▶ Dataset items:
■ ■ ■ ■ ■ ■ ■

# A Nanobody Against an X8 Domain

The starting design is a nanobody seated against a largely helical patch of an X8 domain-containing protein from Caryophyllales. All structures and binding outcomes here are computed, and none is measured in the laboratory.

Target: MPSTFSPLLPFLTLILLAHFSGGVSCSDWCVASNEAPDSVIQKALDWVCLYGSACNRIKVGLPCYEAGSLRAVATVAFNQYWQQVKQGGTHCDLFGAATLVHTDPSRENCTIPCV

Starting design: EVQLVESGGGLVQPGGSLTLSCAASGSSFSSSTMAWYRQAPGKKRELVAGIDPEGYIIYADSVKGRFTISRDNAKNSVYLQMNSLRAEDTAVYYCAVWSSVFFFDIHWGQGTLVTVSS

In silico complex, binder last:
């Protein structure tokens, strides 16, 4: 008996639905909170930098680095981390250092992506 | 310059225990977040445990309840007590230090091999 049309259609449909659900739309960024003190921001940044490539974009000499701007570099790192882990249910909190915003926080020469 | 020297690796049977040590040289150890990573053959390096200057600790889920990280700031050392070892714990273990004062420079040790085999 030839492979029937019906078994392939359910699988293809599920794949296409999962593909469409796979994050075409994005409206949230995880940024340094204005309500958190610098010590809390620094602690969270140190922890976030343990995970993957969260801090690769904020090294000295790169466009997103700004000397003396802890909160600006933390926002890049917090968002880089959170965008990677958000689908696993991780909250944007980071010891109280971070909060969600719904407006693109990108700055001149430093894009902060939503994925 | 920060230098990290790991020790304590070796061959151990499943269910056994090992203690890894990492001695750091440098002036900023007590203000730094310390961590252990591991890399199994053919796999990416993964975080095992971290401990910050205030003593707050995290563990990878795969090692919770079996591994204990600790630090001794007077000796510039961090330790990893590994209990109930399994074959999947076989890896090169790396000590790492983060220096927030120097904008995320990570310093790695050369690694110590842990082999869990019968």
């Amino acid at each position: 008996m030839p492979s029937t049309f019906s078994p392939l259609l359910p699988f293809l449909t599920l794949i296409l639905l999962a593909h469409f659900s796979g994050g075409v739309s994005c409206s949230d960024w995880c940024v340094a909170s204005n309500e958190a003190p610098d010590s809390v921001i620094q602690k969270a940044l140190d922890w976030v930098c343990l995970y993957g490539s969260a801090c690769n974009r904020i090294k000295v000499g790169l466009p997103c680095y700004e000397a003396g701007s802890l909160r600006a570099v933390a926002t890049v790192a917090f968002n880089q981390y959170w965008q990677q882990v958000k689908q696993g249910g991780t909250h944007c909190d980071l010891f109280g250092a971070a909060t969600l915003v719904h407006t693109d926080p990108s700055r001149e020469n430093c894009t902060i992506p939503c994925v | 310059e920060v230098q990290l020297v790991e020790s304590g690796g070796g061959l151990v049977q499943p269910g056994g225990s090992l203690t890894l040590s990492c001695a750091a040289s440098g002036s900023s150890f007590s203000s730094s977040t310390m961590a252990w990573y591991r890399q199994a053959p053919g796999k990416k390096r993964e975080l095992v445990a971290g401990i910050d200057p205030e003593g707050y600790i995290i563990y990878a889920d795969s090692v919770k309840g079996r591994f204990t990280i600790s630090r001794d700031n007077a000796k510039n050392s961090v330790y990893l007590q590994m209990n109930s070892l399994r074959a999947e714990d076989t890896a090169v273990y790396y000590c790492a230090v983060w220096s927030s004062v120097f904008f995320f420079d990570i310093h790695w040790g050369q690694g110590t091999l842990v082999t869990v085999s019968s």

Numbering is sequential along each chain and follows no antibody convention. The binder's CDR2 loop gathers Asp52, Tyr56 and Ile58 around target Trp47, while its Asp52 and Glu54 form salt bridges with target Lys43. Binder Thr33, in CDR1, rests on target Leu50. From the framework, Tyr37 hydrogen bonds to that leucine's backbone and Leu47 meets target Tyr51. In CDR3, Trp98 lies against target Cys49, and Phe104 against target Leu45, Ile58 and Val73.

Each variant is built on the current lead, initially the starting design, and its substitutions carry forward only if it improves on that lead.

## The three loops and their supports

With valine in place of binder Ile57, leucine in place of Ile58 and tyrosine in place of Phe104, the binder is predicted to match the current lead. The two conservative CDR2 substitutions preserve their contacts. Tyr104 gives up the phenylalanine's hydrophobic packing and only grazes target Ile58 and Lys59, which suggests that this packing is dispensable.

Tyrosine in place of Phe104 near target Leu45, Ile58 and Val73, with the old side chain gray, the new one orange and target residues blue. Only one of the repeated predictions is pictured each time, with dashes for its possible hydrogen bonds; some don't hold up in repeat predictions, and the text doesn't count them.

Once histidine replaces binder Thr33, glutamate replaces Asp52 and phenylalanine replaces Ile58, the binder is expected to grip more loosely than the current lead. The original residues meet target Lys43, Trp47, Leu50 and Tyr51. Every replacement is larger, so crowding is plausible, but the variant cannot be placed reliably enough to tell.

■ ■ ■ ■ ■ ■ ■

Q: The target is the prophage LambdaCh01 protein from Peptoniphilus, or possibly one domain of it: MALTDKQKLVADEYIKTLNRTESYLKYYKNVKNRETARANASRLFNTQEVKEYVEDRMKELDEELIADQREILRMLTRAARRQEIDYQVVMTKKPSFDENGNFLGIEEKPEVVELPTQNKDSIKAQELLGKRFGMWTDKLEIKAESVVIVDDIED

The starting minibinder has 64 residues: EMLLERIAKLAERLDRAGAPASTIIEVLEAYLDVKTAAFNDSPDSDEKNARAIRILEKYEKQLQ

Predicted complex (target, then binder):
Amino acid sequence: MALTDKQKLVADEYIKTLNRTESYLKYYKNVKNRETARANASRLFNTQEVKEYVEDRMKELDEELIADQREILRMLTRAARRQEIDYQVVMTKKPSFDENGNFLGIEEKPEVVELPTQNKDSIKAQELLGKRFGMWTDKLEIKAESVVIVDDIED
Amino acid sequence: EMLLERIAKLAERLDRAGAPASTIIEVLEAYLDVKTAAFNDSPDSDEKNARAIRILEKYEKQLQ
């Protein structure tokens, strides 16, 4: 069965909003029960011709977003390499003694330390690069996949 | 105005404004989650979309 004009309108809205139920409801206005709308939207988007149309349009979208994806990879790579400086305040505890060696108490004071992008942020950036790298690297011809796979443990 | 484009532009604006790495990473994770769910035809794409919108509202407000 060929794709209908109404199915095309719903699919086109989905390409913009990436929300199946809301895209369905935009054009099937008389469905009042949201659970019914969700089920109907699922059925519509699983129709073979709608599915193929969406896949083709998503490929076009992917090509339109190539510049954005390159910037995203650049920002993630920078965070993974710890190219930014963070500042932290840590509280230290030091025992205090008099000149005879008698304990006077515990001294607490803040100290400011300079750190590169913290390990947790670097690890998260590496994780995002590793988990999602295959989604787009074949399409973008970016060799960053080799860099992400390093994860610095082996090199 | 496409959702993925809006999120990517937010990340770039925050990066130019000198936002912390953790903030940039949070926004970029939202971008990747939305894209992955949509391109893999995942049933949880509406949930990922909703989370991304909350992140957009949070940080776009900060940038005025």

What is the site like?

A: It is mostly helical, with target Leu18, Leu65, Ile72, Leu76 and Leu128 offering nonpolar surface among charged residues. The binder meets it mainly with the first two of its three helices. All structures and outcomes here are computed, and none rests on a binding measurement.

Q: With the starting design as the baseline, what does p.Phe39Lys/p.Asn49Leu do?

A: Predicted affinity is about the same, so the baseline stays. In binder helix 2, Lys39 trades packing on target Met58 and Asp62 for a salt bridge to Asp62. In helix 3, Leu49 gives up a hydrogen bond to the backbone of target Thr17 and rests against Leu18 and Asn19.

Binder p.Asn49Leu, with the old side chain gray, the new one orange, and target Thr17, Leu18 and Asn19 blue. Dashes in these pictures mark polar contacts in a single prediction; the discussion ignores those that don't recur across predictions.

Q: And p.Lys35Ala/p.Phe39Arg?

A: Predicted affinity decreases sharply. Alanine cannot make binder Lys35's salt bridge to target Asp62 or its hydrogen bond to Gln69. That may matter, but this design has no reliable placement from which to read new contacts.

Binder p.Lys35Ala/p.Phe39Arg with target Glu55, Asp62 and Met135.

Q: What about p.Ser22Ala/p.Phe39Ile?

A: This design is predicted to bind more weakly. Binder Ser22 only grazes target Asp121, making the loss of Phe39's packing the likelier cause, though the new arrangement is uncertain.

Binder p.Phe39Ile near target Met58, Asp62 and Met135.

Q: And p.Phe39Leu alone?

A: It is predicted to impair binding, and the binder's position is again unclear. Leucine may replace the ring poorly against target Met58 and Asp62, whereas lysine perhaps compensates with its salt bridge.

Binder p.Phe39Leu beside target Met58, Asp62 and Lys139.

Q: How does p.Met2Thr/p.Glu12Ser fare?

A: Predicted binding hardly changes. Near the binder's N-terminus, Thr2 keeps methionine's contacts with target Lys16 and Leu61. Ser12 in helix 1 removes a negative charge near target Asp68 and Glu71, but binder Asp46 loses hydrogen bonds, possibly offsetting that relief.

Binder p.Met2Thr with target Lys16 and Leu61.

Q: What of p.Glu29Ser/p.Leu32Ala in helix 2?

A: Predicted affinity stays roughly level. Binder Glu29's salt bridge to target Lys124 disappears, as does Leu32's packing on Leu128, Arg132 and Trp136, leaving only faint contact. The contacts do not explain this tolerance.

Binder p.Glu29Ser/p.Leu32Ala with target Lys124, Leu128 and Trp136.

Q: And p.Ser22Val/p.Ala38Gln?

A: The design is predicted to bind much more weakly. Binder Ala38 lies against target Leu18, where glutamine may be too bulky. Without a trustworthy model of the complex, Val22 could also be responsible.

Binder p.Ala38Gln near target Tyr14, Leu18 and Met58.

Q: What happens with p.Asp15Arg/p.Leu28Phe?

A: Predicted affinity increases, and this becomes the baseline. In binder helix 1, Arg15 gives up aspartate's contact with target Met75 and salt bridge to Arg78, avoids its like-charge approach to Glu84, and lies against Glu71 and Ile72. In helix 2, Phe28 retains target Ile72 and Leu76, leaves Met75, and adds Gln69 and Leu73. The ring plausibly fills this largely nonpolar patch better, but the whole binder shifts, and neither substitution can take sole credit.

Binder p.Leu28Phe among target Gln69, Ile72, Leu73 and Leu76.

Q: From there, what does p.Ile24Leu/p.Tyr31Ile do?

■ ■ ■ ■ ■ ■ ■

What is needed is an exact copy of the lines above, from the one containing "A: This design" through the one containing "Q: What of p.Glu29Ser/p.Leu32Ala in helix 2?", with nothing added.

A: This design is predicted to bind more weakly. Binder Ser22 only grazes target Asp121, making the loss of Phe39's packing the likelier cause, though the new arrangement is uncertain.

Binder p.Phe39Ile near target Met58, Asp62 and Met135.

Q: And p.Phe39Leu alone?

A: It is predicted to impair binding, and the binder's position is again unclear. Leucine may replace the ring poorly against target Met58 and Asp62, whereas lysine perhaps compensates with its salt bridge.

Binder p.Phe39Leu beside target Met58, Asp62 and Lys139.

Q: How does p.Met2Thr/p.Glu12Ser fare?

A: Predicted binding hardly changes. Near the binder's N-terminus, Thr2 keeps methionine's contacts with target Lys16 and Leu61. Ser12 in helix 1 removes a negative charge near target Asp68 and Glu71, but binder Asp46 loses hydrogen bonds, possibly offsetting that relief.

Binder p.Met2Thr with target Lys16 and Leu61.

Q: What of p.Glu29Ser/p.Leu32Ala in helix 2?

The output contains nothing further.